From: Getting Started with Reactor in 3ds Max

Video: Making adjustments to the curtain cloth modifiers

The Cloth modifier gives you a handful of helpful settings that allow you to control the behavior of a cloth surface--whether that be a blanket draped over the back of a couch or a living room curtain like we are working with in our project here. Using the Cloth CurtainsO2 file that we saved at the end of our previous video, let's see what we can do about the way our curtains stretch and fold as they gather up to the sides of our glass sliding door. To begin, let's temporarily turn off the map that we have assigned to both curtains. That will eliminate the scintillation that we have been getting in our previews, in addition to allowing us to better review and evaluate our curtain geometry.

Making adjustments to the curtain cloth modifiers

The Cloth modifier gives you a handful of helpful settings that allow you to control the behavior of a cloth surface--whether that be a blanket draped over the back of a couch or a living room curtain like we are working with in our project here. Using the Cloth CurtainsO2 file that we saved at the end of our previous video, let's see what we can do about the way our curtains stretch and fold as they gather up to the sides of our glass sliding door. To begin, let's temporarily turn off the map that we have assigned to both curtains. That will eliminate the scintillation that we have been getting in our previews, in addition to allowing us to better review and evaluate our curtain geometry.

When opening up the Material Editor, you'll find the curtain material on the top row, far left. We can simply drop down do its map section, turning off the check mark to the left of the Diffuse Color slot. Why don't we now focus our attention on the right-hand-side curtain? We will select that, then head over to the Modify column in the Command panel. Okay, on the Cloth Modifier, let's right away turn on a setting a little further down called Avoid Self-Intersections. This will make sure that when the curtain geometry starts bunching together that nothing crosses over unrealistically.

Once you have made that change, go ahead back up to the top of settings. To take some of the stretchiness out of the curtain, in the Force model section, we can experiment with the Stiffness value-- a higher number making the cloth surface stiffen up. Let's see what a number like 0.5 would do. Now currently, we are running both of our curtains through our simulation. In the view, let's select the cloth collection and remove the left-hand curtain from the simulation.

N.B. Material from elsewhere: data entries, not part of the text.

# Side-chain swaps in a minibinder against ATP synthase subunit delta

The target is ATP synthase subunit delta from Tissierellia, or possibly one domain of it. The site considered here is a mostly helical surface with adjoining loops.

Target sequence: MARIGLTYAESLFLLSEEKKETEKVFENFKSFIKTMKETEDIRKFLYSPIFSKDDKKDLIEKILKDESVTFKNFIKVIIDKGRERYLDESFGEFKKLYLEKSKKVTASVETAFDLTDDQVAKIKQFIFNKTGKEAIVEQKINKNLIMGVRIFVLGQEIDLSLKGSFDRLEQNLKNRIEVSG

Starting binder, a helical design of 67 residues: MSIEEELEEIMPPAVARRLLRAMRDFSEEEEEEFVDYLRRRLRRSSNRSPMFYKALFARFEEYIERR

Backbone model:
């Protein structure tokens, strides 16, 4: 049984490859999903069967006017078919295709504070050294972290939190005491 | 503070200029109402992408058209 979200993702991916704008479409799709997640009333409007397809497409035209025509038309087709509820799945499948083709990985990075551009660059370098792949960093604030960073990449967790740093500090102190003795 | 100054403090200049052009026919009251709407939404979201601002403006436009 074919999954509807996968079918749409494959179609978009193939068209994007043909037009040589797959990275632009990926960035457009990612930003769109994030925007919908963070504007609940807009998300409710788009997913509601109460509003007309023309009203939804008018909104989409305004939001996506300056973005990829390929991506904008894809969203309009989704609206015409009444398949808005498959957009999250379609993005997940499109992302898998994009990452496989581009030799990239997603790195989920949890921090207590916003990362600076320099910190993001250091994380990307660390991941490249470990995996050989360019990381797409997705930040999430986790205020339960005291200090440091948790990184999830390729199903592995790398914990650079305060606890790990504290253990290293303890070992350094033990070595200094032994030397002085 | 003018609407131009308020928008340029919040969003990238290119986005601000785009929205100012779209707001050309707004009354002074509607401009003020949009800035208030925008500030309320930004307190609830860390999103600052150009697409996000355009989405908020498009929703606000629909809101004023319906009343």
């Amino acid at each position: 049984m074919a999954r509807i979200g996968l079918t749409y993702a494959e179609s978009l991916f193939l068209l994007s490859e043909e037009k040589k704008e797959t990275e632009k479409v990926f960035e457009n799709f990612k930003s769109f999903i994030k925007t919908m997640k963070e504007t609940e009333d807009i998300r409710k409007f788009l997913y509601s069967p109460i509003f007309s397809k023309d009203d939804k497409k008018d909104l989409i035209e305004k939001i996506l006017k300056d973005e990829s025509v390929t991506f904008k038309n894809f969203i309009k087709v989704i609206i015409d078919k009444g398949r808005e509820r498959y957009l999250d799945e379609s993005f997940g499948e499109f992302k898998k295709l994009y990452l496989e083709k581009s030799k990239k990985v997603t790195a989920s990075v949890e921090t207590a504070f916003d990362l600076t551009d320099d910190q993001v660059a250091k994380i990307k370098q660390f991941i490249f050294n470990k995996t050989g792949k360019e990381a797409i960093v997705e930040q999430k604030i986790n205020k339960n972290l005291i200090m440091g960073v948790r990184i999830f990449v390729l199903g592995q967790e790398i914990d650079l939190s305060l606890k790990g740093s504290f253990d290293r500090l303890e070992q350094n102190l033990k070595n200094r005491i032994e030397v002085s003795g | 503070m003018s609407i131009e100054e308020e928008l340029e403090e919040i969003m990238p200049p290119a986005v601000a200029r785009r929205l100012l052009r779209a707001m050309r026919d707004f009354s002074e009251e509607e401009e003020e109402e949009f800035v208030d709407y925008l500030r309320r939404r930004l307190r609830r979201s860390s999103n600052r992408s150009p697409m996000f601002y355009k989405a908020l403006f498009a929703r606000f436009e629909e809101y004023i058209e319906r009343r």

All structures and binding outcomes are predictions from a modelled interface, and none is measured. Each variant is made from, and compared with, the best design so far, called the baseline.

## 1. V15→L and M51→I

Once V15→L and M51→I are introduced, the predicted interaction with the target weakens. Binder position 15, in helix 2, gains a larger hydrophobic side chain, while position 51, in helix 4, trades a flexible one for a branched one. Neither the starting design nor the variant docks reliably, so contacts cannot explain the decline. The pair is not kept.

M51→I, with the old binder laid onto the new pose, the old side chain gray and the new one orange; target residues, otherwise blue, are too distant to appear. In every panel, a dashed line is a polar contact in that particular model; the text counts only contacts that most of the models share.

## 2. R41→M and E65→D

Now, we can go ahead and run our preview. So, that tightens things up a little. Reselecting the curtain, then back to the controls on the right, the Damping setting can also help with the stretch. Officially, Max's reference manual will tell you that Damping controls how fast or slow the so-called energy that makes a soft surface change dissipates, or fades away.

More simply put, a higher Damping value will force our curtain surface back to its original shape quicker. Let's see what changing that number to 0.5 would do. After typing things in, we will run another preview. On review, that seems to have helped a bit. Now, we probably need to make our curtain just a little bit stiffer, so let's take that stiffness to let's say 0.8.

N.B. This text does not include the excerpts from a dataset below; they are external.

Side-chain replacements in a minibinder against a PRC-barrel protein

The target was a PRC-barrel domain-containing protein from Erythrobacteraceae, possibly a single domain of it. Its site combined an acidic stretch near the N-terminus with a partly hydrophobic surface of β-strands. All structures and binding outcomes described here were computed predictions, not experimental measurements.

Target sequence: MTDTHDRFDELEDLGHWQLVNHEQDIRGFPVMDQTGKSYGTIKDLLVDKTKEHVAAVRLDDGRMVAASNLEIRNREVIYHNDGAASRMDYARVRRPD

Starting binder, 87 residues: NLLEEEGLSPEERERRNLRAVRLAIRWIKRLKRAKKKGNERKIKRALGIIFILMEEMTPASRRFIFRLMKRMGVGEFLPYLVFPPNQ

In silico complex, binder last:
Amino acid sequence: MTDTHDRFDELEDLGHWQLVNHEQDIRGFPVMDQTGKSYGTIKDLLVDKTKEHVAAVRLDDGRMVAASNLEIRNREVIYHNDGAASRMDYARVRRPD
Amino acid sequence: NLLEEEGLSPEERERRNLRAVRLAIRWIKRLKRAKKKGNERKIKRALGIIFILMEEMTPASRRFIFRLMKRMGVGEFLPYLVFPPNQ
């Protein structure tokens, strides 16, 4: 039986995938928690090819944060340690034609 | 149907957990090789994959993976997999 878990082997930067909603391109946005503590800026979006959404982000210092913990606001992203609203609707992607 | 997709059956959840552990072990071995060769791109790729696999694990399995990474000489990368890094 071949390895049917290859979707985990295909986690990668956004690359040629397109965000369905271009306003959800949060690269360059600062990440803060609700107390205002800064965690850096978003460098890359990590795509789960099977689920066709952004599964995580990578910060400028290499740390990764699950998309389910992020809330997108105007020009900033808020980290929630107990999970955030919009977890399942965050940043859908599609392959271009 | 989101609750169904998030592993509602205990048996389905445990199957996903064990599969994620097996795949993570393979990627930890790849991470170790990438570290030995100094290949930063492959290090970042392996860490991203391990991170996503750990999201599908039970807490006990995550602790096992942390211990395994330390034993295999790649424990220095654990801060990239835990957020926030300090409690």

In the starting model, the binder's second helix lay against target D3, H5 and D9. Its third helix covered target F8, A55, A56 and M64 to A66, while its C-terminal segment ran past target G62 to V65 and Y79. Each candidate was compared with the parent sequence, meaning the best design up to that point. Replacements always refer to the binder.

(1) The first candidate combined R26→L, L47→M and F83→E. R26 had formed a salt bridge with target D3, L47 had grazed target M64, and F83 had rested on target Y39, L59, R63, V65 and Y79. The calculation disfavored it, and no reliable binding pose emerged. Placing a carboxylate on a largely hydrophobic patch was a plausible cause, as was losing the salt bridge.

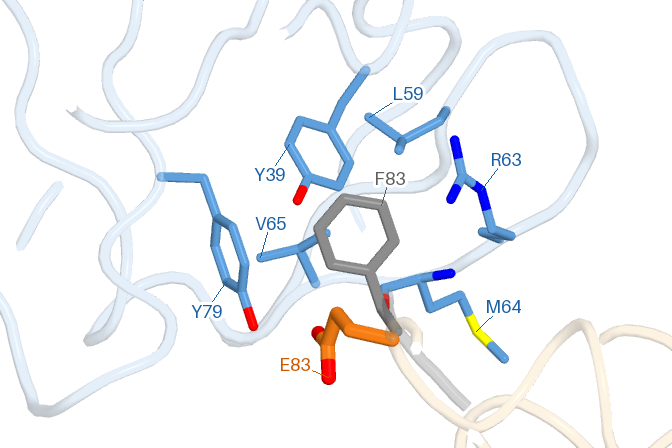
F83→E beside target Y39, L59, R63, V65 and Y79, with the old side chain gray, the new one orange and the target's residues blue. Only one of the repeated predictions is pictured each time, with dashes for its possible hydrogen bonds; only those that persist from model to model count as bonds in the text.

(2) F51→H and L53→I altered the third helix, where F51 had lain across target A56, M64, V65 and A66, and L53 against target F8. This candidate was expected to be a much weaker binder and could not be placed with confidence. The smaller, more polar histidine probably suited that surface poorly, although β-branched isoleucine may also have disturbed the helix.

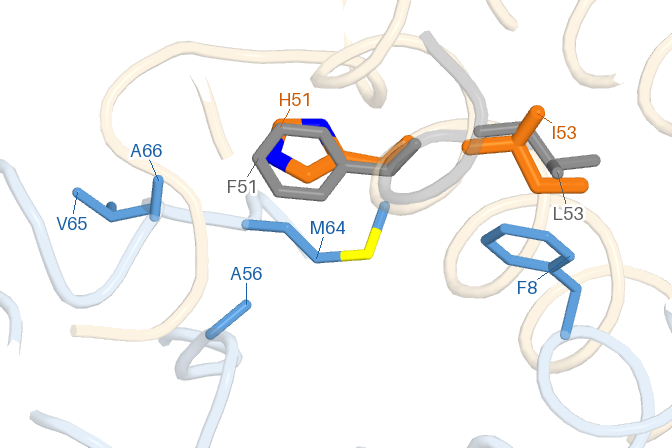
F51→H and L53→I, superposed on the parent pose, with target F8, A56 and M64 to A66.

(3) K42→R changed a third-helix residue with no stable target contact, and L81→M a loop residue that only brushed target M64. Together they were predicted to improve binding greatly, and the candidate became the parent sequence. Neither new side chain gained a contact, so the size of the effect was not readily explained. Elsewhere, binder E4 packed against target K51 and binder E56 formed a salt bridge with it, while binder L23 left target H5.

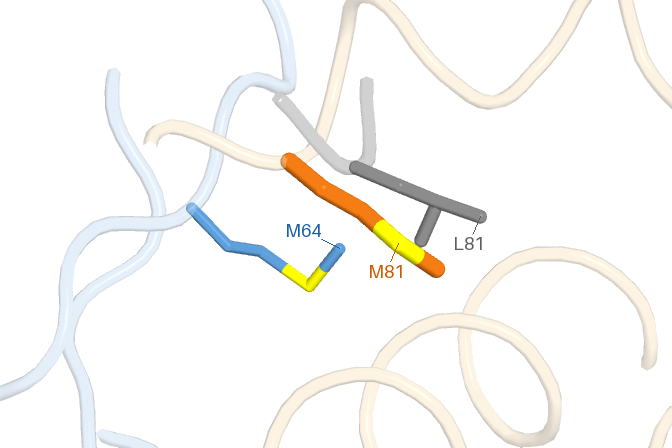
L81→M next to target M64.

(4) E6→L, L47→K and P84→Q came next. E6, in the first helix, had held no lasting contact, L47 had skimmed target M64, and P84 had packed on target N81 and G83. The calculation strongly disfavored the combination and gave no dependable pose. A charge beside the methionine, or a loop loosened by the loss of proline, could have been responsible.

And we will run our simulation through another preview. So, that's a little better still. Now, there are a couple of other settings that you might want to experiment with. Air Resistance is another setting that deals with the way an object loses energy as it moves. A higher number would allow the curtain movement to die down a little better once it's been pulled open.

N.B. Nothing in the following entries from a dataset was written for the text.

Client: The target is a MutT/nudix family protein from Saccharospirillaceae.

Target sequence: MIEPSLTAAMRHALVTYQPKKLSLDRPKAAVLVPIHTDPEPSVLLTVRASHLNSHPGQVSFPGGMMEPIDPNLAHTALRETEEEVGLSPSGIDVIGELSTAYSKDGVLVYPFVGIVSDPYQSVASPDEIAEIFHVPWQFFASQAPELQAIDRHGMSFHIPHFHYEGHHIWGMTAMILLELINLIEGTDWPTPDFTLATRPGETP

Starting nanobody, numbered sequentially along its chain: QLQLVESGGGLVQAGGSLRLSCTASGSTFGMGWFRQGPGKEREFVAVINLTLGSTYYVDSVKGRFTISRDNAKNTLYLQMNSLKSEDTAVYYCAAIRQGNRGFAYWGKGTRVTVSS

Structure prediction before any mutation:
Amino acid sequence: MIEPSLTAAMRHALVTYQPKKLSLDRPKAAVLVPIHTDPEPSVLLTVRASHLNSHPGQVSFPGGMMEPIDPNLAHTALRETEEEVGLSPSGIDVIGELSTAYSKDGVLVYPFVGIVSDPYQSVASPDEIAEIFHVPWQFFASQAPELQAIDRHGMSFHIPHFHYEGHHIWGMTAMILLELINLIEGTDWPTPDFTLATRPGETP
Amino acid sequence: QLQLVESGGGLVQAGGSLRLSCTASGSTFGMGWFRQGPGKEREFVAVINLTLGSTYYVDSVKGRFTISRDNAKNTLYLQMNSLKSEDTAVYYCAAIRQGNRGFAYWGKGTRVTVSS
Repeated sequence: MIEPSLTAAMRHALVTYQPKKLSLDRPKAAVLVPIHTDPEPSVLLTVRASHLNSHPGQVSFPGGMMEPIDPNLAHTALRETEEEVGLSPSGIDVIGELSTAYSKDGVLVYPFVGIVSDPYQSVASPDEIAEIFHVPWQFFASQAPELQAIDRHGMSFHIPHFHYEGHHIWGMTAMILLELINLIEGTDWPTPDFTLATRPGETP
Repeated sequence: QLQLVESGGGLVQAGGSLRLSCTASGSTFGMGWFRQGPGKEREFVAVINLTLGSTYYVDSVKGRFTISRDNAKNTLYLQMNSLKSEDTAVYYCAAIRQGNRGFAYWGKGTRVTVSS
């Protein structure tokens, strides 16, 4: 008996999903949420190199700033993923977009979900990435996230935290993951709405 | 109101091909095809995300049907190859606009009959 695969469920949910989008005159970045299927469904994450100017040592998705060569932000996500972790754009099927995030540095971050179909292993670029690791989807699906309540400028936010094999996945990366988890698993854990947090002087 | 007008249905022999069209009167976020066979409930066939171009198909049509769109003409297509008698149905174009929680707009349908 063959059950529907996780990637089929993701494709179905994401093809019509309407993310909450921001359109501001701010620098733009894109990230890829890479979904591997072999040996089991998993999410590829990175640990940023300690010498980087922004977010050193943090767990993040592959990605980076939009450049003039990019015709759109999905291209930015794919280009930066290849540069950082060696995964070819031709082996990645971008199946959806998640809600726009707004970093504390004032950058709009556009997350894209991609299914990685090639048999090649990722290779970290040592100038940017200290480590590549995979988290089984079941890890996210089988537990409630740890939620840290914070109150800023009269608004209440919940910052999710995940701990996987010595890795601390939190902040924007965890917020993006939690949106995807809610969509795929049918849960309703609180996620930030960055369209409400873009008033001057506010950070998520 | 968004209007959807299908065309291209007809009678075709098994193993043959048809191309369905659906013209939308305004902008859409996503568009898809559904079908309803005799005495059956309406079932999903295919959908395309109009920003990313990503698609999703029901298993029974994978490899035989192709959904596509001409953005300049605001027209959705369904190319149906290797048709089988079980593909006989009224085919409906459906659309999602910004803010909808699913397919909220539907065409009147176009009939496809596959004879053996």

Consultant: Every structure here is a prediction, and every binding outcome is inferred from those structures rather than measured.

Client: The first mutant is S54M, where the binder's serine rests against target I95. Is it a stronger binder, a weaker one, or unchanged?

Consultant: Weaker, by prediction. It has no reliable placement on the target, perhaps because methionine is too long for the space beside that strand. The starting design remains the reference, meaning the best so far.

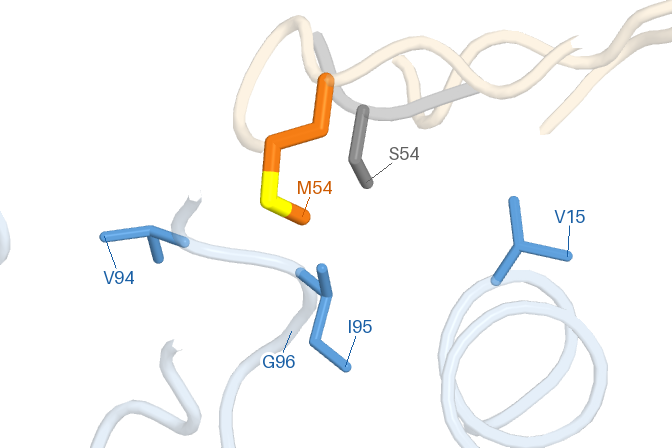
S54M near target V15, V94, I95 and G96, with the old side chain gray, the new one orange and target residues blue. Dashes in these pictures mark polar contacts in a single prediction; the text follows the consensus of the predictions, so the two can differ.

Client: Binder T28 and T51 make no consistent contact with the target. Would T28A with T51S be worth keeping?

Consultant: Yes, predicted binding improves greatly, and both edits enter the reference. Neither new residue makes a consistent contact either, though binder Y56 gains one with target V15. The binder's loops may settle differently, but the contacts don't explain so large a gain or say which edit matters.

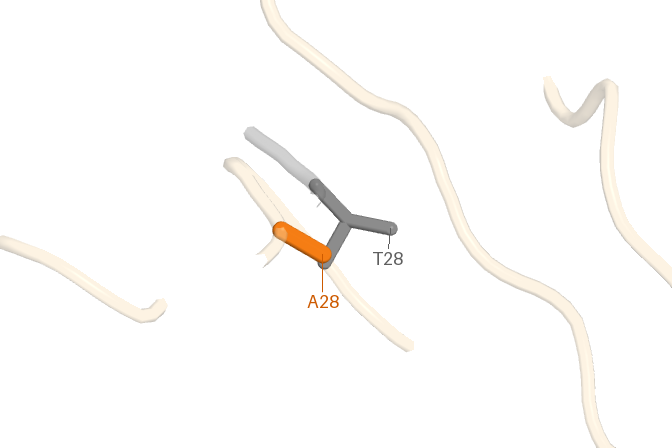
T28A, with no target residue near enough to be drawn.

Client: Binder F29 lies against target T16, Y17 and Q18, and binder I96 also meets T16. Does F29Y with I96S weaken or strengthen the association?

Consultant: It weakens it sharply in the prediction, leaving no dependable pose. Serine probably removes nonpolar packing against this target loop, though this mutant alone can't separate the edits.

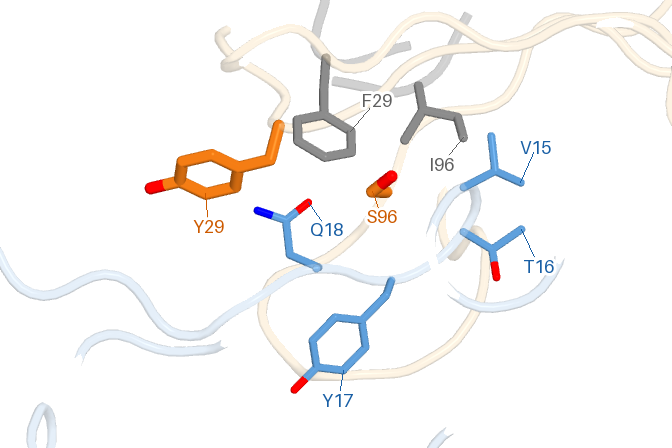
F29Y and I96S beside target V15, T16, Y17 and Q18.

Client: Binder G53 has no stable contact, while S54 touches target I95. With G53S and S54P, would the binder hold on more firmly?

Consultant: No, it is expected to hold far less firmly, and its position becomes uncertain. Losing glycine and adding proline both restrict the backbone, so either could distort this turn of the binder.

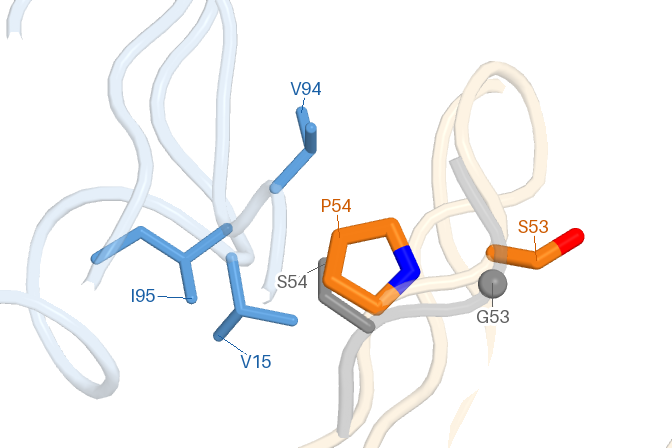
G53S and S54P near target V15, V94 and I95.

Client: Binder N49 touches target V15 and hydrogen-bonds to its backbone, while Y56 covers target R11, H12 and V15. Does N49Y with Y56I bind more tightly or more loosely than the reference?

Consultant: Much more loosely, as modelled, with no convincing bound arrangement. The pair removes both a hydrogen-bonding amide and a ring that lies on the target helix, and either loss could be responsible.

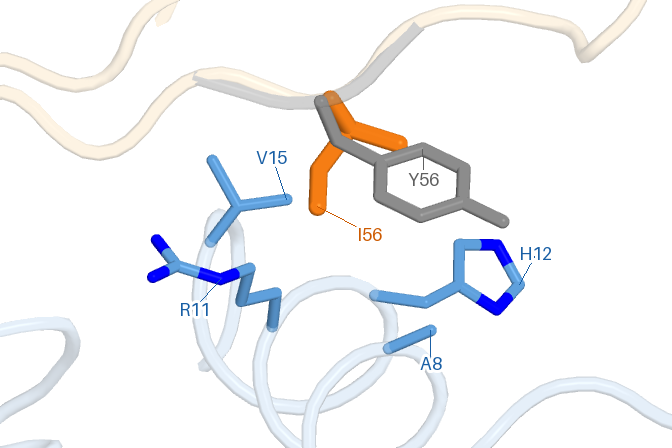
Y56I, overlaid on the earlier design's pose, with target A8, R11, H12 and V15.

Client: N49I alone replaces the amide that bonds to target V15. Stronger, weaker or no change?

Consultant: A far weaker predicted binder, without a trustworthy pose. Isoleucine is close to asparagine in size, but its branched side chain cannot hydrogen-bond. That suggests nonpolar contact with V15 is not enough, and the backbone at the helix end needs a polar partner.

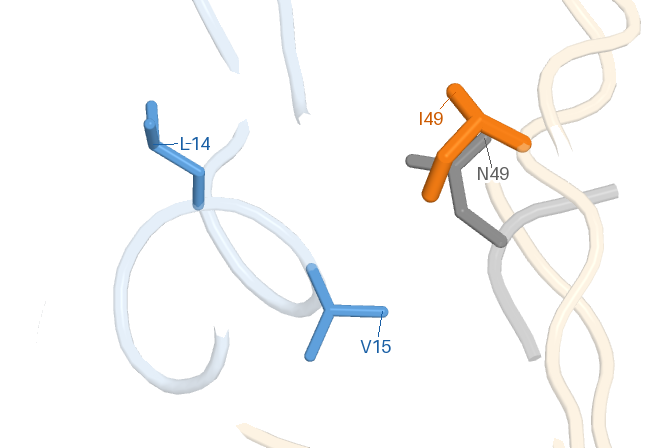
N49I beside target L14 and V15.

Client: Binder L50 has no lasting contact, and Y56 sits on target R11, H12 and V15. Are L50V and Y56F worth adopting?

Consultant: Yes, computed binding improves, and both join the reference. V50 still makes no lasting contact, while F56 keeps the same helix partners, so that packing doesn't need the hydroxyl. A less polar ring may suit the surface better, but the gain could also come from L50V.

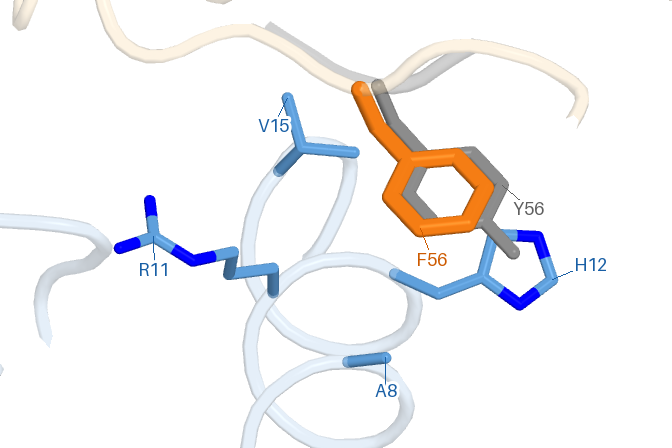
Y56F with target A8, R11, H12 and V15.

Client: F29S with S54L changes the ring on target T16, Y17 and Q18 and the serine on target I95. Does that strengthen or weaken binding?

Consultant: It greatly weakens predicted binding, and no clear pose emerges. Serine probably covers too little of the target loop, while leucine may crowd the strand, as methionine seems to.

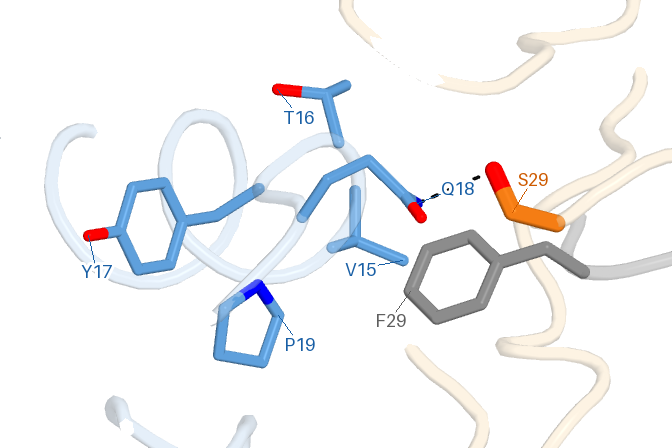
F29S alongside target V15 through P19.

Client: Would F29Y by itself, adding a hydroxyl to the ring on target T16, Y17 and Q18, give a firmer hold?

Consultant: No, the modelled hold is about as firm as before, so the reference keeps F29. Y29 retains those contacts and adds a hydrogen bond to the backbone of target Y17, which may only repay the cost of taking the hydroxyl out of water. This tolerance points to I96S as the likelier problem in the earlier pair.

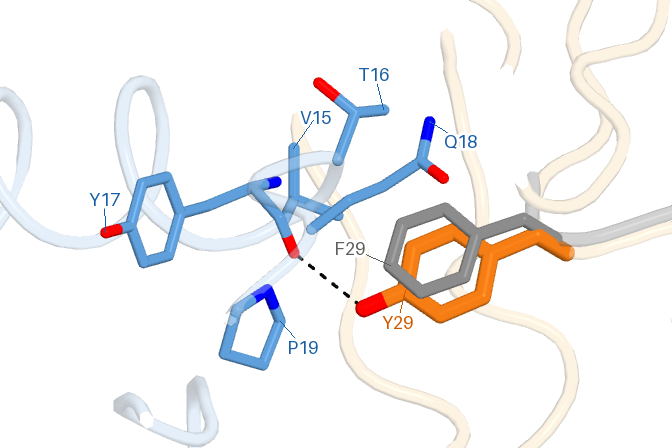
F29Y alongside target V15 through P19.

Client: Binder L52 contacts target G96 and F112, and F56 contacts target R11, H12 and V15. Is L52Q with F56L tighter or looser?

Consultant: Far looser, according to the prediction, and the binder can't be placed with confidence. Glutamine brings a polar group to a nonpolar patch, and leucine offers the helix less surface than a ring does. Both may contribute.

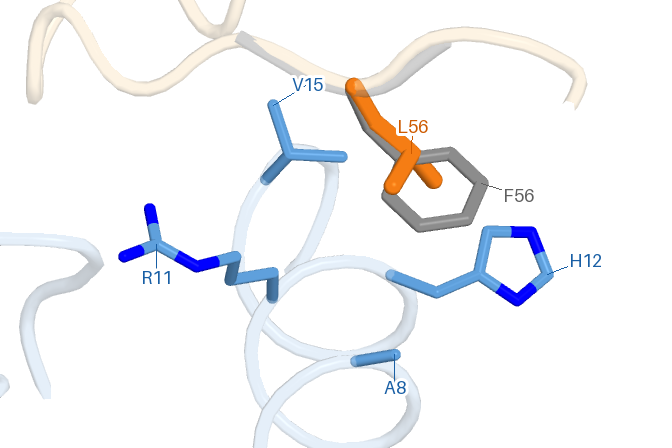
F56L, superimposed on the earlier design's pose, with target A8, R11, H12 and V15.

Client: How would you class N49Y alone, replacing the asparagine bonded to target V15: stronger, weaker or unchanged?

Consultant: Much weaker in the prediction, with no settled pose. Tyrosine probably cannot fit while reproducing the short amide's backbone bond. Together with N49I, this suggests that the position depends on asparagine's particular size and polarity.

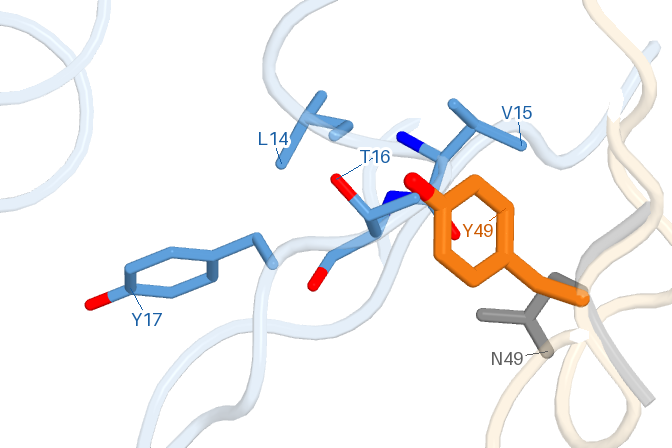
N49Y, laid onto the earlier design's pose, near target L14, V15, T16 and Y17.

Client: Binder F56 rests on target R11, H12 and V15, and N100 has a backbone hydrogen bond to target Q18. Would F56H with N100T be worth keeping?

Let's plug in a value of 0.8 there. Friction deals with how smoothly a cloth would move once it came into contact with something else, while relative density pertains more to the buoyancy of a cloth when floating. Neither of those really have much impact here. So, I am going to be happy with the way things currently look on the right-hand-side curtain. Now, we can plug those same values into the curtain on the left. We will set the Air Resistance to 0.8, the Stiffness value will also go to 0.8, and the Damping will be set at 0.5.

Now, make sure you also turn on the Avoid Self-Intersections check mark a little further down. That should get us rolling. Now, there is one last thing we ought to do, and that's to see if we can get our curtains to start our animation in a more relaxed-type state. Right now, when the action in our scene starts, both curtains appears stiff as a board. To loosen that look up a little, Max offers an option in its preview window called Update Max. What the option does is it takes the position and look of an object during a simulation and transfers, or updates, that condition or state back into the actual Max scene prior to creating any keys, and that's what we need to do here.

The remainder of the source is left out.